The company is confident that it can meet the subdued demand for steel with its existing production capacity and will proceed with the construction of the EAF only if market conditions improve. U.S. Steel’s domestic steel shipments have fallen drastically this year as the domestic steel industry battles competition from steel imports and low demand for tubular steels as a result of weak oil prices.

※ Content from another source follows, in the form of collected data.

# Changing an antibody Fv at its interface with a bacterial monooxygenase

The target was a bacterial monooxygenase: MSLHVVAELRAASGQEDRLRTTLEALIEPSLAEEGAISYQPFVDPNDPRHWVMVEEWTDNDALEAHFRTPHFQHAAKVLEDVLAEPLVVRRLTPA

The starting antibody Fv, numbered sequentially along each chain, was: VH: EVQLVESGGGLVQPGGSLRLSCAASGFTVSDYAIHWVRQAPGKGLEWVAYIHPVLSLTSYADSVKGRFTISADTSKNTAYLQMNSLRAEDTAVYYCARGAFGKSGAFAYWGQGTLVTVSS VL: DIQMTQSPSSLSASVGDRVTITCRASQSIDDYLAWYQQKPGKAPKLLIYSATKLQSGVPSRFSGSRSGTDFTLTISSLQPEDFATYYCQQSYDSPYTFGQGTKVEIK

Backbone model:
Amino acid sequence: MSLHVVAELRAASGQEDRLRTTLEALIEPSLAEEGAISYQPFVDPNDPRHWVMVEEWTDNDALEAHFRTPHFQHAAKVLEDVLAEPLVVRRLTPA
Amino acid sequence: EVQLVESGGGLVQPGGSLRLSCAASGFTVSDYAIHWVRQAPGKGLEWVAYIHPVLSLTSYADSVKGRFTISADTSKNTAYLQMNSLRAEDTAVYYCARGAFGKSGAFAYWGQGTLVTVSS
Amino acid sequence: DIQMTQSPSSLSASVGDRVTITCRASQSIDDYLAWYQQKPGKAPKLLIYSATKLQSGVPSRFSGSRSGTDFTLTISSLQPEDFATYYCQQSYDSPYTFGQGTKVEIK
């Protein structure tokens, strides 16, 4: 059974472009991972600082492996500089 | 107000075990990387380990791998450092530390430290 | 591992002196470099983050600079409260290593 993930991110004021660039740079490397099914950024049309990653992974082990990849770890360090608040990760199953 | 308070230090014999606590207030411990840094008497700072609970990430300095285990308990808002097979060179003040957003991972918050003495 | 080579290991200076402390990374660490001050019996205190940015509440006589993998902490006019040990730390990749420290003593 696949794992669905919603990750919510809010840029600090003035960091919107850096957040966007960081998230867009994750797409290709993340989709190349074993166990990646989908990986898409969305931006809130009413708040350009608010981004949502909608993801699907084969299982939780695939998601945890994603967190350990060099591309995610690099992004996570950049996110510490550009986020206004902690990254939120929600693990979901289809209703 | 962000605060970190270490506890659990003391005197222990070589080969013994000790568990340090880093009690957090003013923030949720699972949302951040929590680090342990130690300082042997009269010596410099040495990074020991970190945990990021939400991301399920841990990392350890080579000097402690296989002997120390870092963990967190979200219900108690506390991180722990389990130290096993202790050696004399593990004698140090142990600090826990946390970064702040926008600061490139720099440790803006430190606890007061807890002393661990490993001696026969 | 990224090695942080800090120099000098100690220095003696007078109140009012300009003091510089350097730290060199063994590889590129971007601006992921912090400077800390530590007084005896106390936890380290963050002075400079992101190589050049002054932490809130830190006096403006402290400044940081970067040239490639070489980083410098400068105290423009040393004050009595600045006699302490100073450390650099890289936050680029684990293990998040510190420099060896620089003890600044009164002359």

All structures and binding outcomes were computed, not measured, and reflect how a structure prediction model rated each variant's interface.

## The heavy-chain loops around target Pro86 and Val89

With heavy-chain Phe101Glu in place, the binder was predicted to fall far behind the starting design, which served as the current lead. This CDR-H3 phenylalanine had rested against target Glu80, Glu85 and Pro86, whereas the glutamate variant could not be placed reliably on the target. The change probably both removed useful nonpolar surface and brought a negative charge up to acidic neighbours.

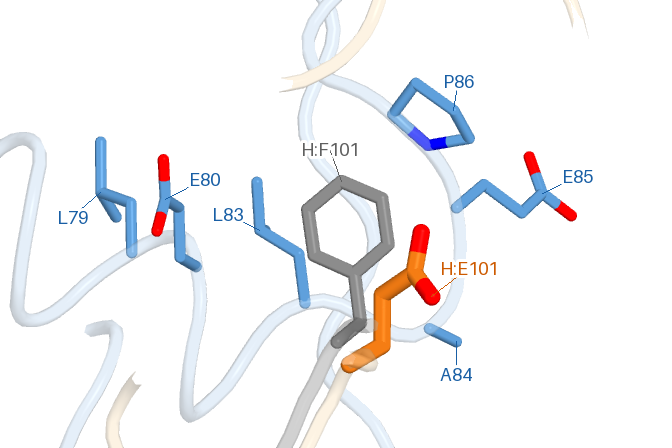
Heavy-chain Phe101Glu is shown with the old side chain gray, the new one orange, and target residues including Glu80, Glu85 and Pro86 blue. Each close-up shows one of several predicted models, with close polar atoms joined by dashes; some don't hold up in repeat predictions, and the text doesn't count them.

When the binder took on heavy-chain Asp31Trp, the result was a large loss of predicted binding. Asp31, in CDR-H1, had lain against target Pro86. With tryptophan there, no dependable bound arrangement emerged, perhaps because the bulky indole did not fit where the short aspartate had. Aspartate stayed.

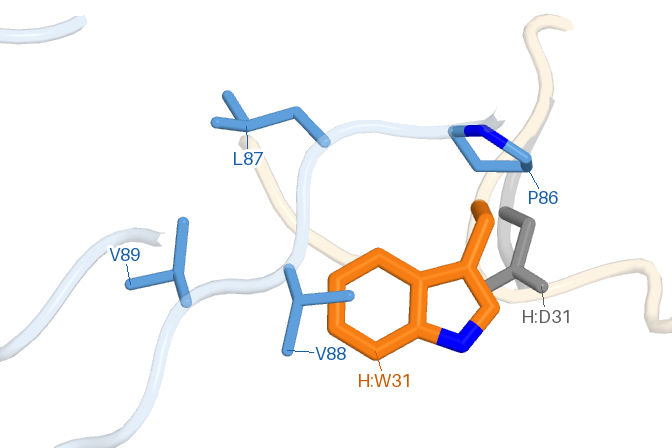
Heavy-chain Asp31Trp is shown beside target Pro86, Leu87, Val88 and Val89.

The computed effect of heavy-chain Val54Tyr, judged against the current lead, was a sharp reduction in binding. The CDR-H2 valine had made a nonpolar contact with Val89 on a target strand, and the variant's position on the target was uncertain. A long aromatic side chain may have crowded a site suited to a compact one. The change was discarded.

Adverse Business Conditions
The company’s U.S. Flat-rolled steel division, which accounts for roughly two-thirds of its revenues, reported a 27% year-over-year decline in shipments in the first nine months of the year. The decline in the division’s shipments has largely been due to competition from cheap steel imports. Steel sheet imports accounted for 22% of the domestic steel sheet market in 2014, up from 15% in 2013. This figure is expected to rise further in 2015. The domestic steel industry contends that these steel imports, which mainly originate from China, are priced unfairly low and steelmakers have filed petitions with U.S. trade authorities for the imposition of anti-dumping duties on them. The final rulings of U.S. authorities is expected in 2016.
In addition to the woes of the flat-rolled steel division, the U.S. Tubular Products division reported a 64% year-over-year decline in shipments in the first nine months of the year. The tubular products division produces Oil Country Tubular Goods (OCTGs), which are steels that are primarily used in oil drilling. With oil prices having plunged sharply over the previous twelve months (as indicated by the chart shown below), drilling activity in the U.S. has been reduced considerably. The U.S. rig count stood at 709 on December 18, around 62% lower on a year-over-year basis. The reduction in drilling activity has resulted in a decline in the demand for the Tubular Products segment’s products.
In the present business environment characterized by high levels of steel imports and weak oil prices, demand for U.S. steel’s products will remain subdued. If punitive duties are imposed on steel imports in 2016, the business environment is likely to be more conducive to rising production. Similarly, when oil prices recover adequately, the Tubular Products segment will be able to restore production to previous levels. However, both the imposition of duties on steel imports and the timing of an oil price recovery are uncertain. In the interim, the company would do well to shore up its balance sheet and cash flows, with weak pricing and shipments negatively impacting both. Deferring the capital expenditure that would be incurred in the construction of the EAF would certainly help U.S. Steel preserve its cash flows. It is a move that is the need of the hour, as far as U.S. Steel is concerned, and will help more closely align the company’s business with the current business realities.